Ways of communicating about fatigue may have to be developed within a family. Like for anxiety
or pain, people can rate fatigue. If one rates the worse experience of fatigue as a ten and the complete
absence of fatigue as a zero, one can then compare current fatigue states to those previously experienced
and use this rating to communicate with others. Other ways of rating fatigue can be used as well, for example,
color coding fatigue states (2). Regardless of the coding system such ways of rating or ranking fatigue all
suffer from potentially diminished accuracy due to the tendency for fatigue to worsen if the disease progresses.
People close to those with MS can become very sensitive to the signs of fatigue. There is good
reason for this. The benefits of controlling fatigue are many. Not only does monitored and minimized fatigue
make the person with MS more like him or her self for more of the time, but it also reduces the experience of
many of the chronic symptoms of MS, symptoms that are unpleasant for the person with MS and his or her
family alike.
Yet not even the most sensitive and supportive family can replace the awareness and discipline
of the person with MS. To do as much as one likes, to be as rested as possible one must become an expert
in ones own disease. This involves many things, including being careful to avoid known fatiguing experiences,
watching out for the warning signs of fatigue, planning the day or week to provide for a needed time out for rest,
keeping one's personal and work commitments to a level that avoids the buildup of fatigue and leaves a buffer
to allow for recuperation if fatigue does go beyond expected levels. All these things, and more, depending on
the form taken by one's own MS, can be monitored and controlled to a variable degree.
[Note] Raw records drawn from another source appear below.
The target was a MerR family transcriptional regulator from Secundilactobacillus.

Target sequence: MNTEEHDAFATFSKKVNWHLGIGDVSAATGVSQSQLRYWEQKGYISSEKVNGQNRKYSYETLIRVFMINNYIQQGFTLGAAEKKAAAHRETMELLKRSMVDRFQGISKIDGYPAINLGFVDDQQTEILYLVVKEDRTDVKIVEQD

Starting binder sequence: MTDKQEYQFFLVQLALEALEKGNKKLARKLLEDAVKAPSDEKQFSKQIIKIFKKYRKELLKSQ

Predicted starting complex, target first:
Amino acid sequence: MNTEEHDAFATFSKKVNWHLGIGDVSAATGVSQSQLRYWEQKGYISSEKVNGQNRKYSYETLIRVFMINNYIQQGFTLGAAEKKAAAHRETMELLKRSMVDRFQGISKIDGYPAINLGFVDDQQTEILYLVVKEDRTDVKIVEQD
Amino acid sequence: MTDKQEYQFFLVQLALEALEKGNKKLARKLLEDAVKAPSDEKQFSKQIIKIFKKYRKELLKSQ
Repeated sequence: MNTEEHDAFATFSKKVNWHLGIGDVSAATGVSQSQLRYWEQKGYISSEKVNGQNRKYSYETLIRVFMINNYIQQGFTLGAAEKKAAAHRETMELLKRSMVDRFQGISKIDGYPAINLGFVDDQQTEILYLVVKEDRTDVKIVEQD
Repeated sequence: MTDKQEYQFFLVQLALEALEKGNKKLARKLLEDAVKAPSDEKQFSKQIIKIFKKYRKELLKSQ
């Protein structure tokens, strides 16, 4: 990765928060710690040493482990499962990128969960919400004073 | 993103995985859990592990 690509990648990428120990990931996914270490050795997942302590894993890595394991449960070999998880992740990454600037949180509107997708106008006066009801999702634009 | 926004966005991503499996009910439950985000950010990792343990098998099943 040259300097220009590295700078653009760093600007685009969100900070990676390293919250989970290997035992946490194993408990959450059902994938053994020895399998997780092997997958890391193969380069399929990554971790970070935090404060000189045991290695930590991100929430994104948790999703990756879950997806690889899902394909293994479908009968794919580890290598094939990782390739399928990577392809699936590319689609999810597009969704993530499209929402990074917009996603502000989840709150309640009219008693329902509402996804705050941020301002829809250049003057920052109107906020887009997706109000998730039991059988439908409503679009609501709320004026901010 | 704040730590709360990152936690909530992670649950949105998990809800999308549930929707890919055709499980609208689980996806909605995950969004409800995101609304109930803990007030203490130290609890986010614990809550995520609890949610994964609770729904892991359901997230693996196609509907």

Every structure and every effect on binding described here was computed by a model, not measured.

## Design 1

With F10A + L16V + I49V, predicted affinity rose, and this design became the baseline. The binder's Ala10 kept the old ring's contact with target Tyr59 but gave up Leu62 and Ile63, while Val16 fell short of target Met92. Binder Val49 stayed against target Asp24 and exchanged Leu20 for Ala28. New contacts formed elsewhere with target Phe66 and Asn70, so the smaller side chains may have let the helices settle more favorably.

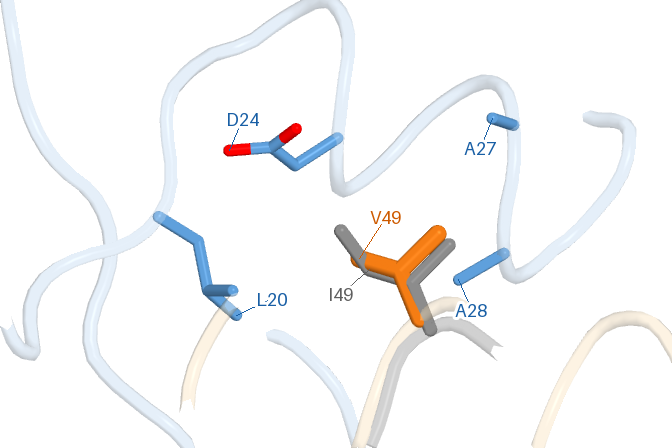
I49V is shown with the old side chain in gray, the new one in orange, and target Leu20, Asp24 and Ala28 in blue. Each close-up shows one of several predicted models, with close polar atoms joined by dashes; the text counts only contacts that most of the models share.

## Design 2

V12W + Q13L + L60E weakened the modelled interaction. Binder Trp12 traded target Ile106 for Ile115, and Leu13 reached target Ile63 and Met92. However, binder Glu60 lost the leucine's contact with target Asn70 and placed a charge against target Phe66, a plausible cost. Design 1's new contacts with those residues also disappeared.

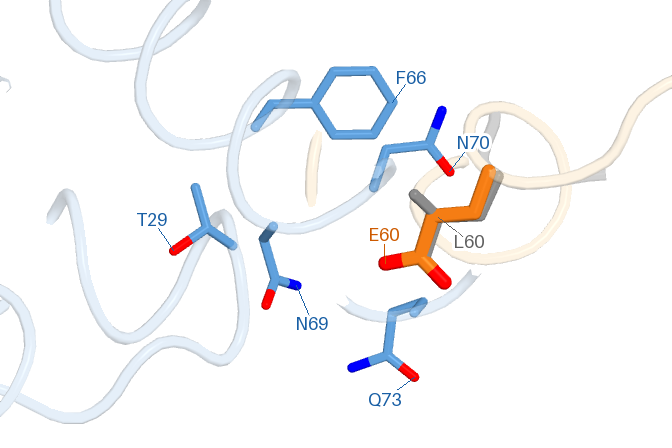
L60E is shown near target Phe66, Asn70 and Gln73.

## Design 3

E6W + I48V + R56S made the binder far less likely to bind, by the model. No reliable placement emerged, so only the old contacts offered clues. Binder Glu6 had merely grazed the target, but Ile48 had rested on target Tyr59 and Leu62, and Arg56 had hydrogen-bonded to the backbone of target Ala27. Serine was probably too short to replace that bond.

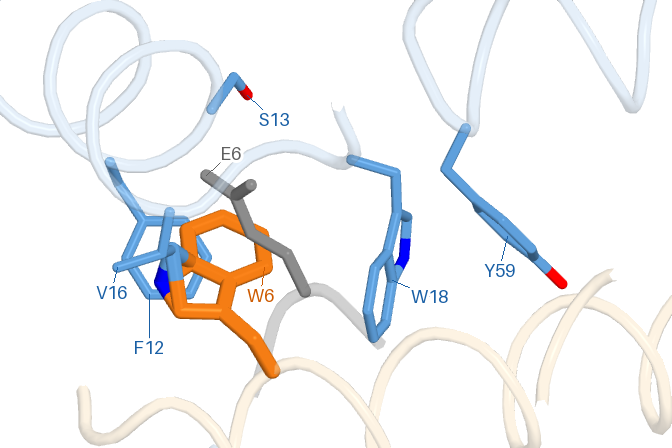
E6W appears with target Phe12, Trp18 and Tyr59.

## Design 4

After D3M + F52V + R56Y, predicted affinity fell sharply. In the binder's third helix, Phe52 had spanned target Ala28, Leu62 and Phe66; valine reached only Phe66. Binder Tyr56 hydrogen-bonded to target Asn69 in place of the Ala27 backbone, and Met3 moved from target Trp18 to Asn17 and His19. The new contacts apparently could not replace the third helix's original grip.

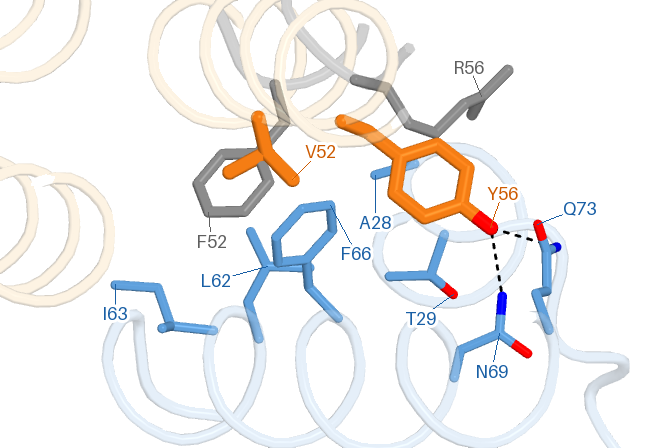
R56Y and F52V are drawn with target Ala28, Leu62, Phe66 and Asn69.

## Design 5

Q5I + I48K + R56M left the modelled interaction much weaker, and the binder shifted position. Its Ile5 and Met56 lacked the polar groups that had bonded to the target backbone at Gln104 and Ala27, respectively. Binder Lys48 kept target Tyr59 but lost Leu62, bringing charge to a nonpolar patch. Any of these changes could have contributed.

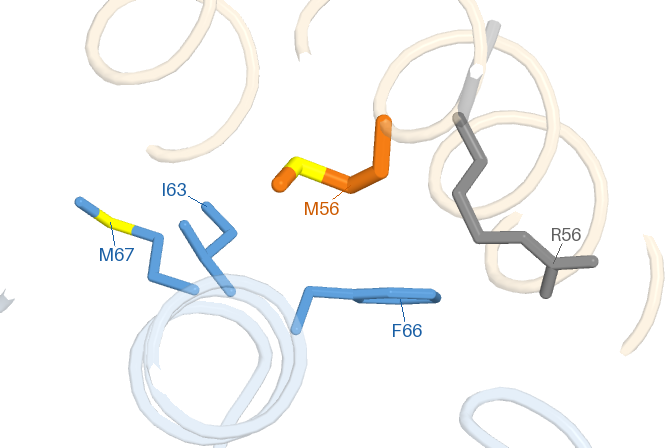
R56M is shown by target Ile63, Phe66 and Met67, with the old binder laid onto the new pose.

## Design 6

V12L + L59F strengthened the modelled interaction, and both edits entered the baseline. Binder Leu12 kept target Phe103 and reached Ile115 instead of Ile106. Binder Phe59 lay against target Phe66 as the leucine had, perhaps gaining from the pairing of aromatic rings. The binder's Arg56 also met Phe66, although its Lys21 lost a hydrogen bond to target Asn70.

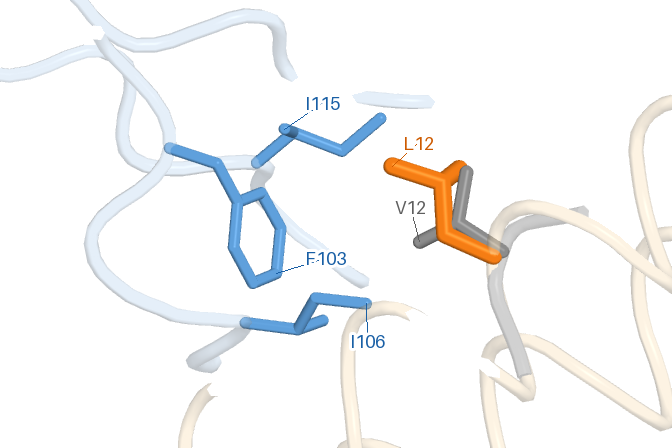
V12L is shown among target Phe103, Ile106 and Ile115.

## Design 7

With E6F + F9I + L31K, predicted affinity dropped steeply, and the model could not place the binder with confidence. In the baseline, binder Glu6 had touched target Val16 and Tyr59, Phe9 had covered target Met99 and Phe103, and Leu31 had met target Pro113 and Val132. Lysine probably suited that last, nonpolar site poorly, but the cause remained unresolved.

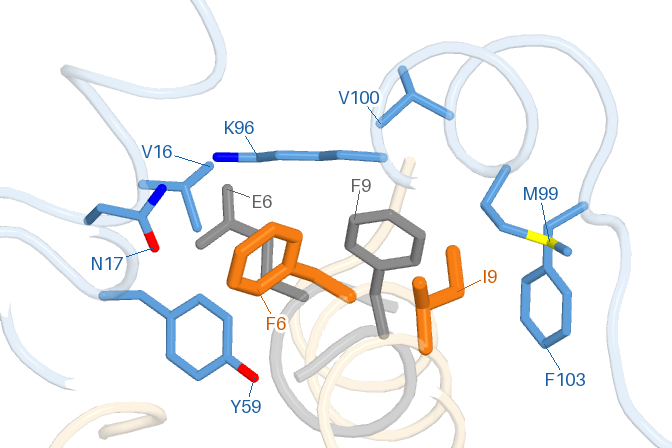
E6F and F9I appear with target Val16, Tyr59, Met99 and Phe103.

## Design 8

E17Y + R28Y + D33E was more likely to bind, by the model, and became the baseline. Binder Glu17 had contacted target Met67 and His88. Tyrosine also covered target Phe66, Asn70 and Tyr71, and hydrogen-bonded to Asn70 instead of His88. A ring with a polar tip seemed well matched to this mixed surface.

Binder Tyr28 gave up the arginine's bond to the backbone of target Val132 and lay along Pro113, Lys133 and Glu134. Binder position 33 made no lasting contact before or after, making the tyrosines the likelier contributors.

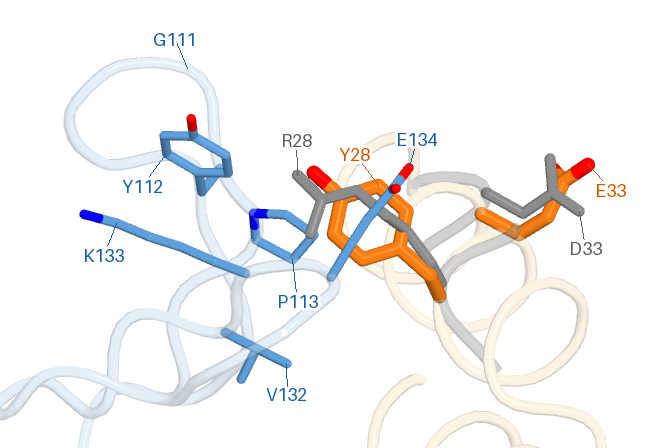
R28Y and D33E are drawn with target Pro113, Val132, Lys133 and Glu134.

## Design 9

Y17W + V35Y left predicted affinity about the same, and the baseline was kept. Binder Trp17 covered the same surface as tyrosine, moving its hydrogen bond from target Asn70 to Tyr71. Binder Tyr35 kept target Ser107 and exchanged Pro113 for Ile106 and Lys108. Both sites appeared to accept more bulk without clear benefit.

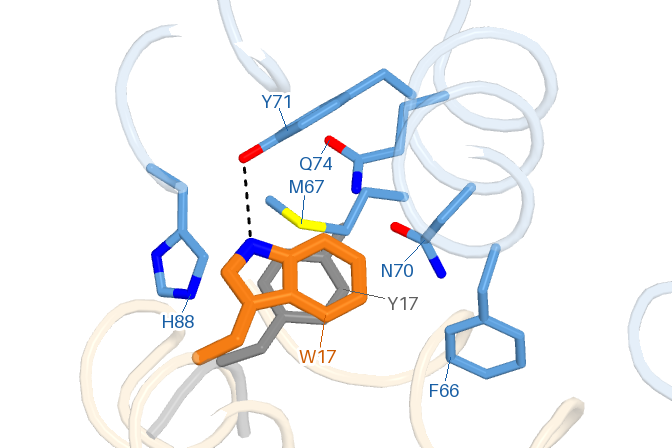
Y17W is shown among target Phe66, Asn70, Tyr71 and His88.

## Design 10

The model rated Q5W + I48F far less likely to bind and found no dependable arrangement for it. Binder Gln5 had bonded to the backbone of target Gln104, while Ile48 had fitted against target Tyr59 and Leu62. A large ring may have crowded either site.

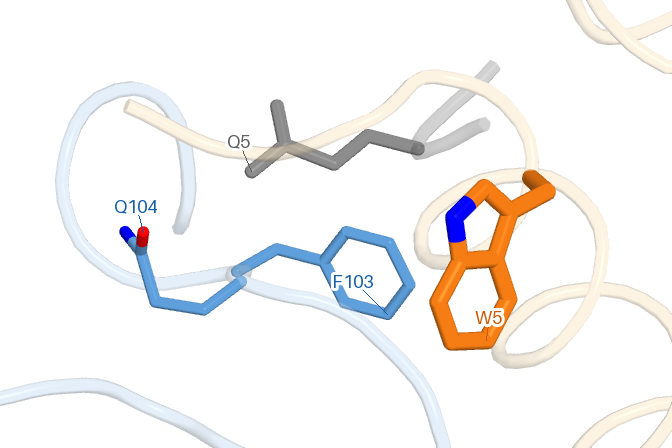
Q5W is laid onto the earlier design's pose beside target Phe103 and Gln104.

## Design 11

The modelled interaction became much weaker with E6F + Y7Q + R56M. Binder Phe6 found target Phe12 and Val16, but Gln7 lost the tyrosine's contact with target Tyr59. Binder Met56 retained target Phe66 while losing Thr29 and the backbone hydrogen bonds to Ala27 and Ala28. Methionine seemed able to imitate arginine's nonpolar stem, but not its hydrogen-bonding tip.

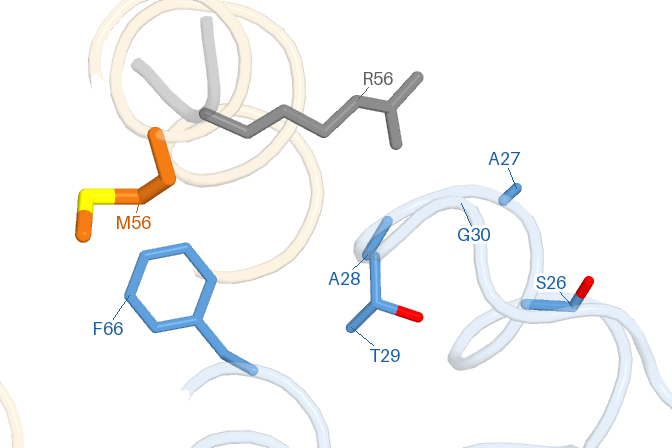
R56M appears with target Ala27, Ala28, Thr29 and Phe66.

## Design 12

Fatigue is a central factor in MS and its control can have a profound modulating influence on
the experience of the disease. Yet much is still unknown about fatigue. The experience of many people
with MS and some studies have given support to the idea that the avoidance of fatigue can influence the
progression of MS or reduce exacerbations. This, however, is still speculative. What is known is that fatigue
is more than just an unpleasant part of this disease. When the person with MS gets to the point of fatigue all
of the other symptoms of the disease are redoubled. For this reason, and many others, it is well worth any
effort to reduce and control fatigue.